Personal information
- Born: September 7, 1992 (age 33) West Point, Mississippi, U.S.
- Listed height: 6 ft 4 in (1.93 m)
- Listed weight: 256 lb (116 kg)

Career information
- High school: West Point
- College: Louisiana Tech
- NFL draft: 2016: undrafted

Career history
- Denver Broncos (2016); Arizona Cardinals (2017)*; Indianapolis Colts (2017)*; Arizona Cardinals (2017–2019); Winnipeg Blue Bombers (2021);
- * Offseason and/or practice squad member only

Career NFL statistics
- Total tackles: 3
- Stats at Pro Football Reference

= Vontarrius Dora =

American football player (born 1992)

Vontarrius Dora (born September 7, 1992) is an American former professional football player who was a linebacker in the National Football League (NFL). He played college football for the Louisiana Tech Bulldogs and was signed by the Denver Broncos as an undrafted free agent in 2016.

==Professional career==
===Denver Broncos===
Dora was signed by the Denver Broncos as an undrafted free agent on May 2, 2016. He was released on September 3, 2016, and was signed to the practice squad the next day. He was promoted to the active roster on December 16, 2016.

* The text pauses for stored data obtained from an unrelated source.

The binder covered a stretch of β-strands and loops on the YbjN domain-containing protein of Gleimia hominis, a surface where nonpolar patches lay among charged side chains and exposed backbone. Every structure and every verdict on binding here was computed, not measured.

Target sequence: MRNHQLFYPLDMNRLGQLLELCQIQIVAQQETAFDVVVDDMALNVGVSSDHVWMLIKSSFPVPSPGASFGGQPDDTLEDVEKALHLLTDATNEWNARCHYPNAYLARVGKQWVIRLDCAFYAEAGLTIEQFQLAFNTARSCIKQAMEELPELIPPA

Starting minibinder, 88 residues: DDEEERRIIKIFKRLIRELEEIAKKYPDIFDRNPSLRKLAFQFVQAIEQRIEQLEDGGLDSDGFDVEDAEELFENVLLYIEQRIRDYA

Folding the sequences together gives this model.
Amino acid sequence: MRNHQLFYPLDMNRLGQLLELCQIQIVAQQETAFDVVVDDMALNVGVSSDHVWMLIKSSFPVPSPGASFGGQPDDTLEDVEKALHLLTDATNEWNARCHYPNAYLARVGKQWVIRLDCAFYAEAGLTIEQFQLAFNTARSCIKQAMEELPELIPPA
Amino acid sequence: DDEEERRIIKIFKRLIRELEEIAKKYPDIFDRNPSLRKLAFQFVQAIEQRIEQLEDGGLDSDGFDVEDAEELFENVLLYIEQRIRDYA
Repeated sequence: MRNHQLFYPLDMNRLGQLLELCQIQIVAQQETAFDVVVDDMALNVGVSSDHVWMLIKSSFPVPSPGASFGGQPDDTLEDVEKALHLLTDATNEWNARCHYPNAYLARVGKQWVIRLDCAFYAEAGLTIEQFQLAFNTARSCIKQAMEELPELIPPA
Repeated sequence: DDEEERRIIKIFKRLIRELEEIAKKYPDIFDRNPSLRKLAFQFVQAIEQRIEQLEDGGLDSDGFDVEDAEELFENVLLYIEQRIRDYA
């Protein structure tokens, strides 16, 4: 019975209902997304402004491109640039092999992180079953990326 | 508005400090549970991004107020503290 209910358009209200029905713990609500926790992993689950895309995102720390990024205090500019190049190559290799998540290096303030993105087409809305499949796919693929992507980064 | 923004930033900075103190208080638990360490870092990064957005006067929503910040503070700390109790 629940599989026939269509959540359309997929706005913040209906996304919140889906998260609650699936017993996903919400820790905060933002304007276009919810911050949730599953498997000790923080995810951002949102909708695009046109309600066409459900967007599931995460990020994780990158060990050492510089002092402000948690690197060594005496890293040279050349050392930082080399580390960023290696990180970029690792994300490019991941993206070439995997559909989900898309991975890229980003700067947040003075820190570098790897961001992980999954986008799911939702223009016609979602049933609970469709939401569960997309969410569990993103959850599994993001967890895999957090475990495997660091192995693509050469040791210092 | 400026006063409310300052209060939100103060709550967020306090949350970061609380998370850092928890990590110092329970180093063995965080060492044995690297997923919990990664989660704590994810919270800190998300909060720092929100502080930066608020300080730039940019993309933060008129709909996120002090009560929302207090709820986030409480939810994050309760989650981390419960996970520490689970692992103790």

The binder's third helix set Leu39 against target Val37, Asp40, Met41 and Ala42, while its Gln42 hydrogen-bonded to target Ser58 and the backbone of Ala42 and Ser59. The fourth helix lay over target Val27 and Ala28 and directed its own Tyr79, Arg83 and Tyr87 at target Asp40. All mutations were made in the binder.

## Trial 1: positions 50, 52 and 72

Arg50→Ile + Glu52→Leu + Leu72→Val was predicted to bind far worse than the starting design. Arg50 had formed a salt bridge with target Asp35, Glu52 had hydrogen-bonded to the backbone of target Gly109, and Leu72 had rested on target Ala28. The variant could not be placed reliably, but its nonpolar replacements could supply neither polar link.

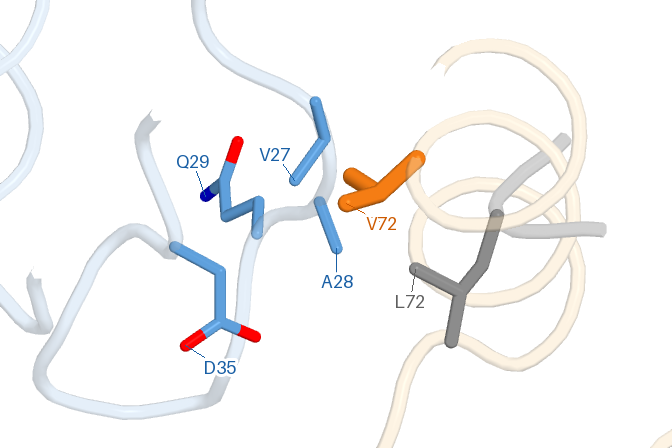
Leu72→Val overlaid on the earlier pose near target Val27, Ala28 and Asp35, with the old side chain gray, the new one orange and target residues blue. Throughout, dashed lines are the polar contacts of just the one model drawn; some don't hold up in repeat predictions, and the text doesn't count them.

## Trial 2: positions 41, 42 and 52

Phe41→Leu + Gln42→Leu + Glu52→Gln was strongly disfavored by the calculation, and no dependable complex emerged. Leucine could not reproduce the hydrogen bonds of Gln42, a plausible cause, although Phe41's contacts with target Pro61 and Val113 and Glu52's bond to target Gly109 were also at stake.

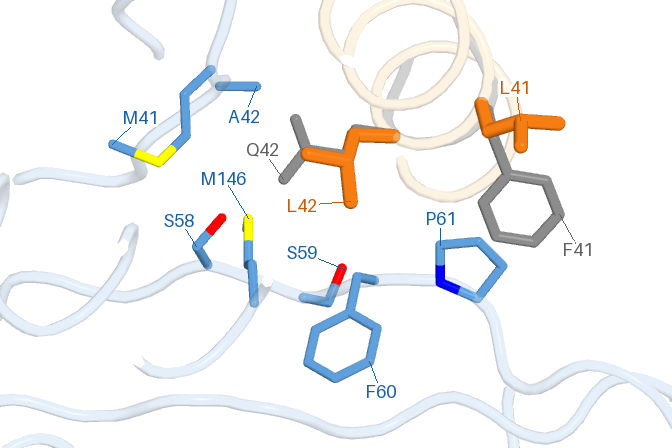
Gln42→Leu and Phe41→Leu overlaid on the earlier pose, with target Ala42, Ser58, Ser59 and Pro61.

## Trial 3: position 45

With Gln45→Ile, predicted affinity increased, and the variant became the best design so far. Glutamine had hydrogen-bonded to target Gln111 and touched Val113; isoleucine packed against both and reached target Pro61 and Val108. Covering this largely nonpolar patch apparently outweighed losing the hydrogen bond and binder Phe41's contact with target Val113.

On September 2, 2017, Dora was waived by the Broncos.

===Arizona Cardinals (first stint)===
On October 4, 2017, Dora was signed to the Arizona Cardinals' practice squad. He was released on October 16, 2017.

===Indianapolis Colts===
On October 31, 2017, Dora was signed to the Indianapolis Colts' practice squad. He was released on November 14, 2017.

===Arizona Cardinals (second stint)===
On December 19, 2017, Dora was signed to the Cardinals' practice squad. He signed a reserve/future contract with the Cardinals on January 2, 2018.

On September 2, 2018, Dora was waived by the Cardinals. He was re-signed to the practice squad on October 30, 2018. He was promoted to the active roster on November 17, 2018, but was waived three days later and re-signed back to the practice squad. On December 4, 2018, Dora was promoted to the active roster after Olsen Pierre was placed on injured reserve.

On August 31, 2019, Dora was waived by the Cardinals and was signed to the practice squad the next day, but was released two days later. On November 13, 2019, Dora was signed to the Cardinals practice squad. He was promoted to the active roster on December 18, 2019. He was waived on July 26, 2020.

===Winnipeg Blue Bombers===
Dora signed with the Winnipeg Blue Bombers of the Canadian Football League on January 15, 2021. He was placed on the suspended list on July 9, 2021. He was released on September 28, 2021.